▶ **Assignment**
The word "with" appears in some lines of the listing below; report how many such lines there are, and nothing else.
++++++++++
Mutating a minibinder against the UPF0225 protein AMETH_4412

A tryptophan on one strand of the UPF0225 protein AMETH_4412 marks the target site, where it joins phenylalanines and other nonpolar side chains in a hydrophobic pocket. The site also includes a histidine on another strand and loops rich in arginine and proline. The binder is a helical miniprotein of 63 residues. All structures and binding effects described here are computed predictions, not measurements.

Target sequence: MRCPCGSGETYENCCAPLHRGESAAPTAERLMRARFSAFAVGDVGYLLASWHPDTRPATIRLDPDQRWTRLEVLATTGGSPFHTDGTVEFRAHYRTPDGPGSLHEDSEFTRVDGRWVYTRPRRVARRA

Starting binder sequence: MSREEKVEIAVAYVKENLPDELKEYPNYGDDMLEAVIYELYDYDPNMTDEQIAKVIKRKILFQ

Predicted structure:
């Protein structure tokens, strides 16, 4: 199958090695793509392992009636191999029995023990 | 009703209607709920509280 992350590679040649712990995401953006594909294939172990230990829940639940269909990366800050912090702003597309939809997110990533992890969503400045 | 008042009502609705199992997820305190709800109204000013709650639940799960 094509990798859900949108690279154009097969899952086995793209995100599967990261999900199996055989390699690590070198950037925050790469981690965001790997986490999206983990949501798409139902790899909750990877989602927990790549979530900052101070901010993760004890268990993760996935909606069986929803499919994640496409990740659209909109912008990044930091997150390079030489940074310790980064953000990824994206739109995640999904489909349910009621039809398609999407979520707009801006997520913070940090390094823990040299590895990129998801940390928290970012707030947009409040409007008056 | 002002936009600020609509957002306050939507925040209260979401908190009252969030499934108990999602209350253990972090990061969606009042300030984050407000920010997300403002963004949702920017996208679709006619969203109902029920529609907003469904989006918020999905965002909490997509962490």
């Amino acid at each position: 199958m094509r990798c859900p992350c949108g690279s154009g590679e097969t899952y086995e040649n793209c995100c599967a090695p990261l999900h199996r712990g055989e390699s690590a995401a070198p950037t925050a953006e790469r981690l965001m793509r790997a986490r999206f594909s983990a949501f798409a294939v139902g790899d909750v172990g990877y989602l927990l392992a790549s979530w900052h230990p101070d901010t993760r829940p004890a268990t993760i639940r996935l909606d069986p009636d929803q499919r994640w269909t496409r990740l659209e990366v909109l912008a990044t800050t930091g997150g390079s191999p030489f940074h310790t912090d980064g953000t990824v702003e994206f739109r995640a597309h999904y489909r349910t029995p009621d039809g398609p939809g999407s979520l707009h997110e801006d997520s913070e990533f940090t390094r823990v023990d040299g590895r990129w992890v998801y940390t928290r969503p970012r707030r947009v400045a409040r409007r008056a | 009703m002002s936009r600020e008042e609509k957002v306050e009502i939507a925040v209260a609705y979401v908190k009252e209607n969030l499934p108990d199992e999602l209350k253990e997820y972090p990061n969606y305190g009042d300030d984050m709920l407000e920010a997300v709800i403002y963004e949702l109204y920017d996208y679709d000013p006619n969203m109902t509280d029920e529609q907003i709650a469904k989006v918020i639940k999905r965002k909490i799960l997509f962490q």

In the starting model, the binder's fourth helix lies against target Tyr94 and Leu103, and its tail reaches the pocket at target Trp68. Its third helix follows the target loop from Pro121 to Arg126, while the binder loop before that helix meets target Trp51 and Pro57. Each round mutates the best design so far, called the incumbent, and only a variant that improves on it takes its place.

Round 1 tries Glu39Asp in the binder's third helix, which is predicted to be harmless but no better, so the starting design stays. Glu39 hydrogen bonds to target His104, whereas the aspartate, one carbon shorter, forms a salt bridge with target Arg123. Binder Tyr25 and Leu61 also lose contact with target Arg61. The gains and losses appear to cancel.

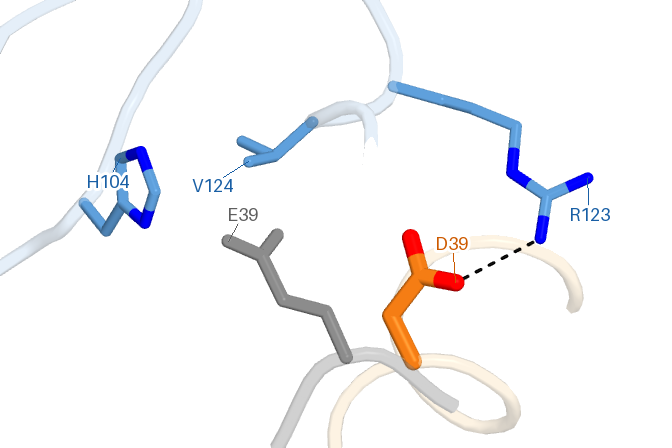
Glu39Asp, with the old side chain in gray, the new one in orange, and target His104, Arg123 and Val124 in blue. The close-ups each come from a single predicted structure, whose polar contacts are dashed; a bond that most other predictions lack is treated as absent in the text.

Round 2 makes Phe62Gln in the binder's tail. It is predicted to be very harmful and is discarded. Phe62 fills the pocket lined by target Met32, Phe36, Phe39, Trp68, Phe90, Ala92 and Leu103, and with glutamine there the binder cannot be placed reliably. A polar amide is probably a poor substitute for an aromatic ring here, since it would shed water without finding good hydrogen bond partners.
++++++++++
▶ **Solved exercise**
3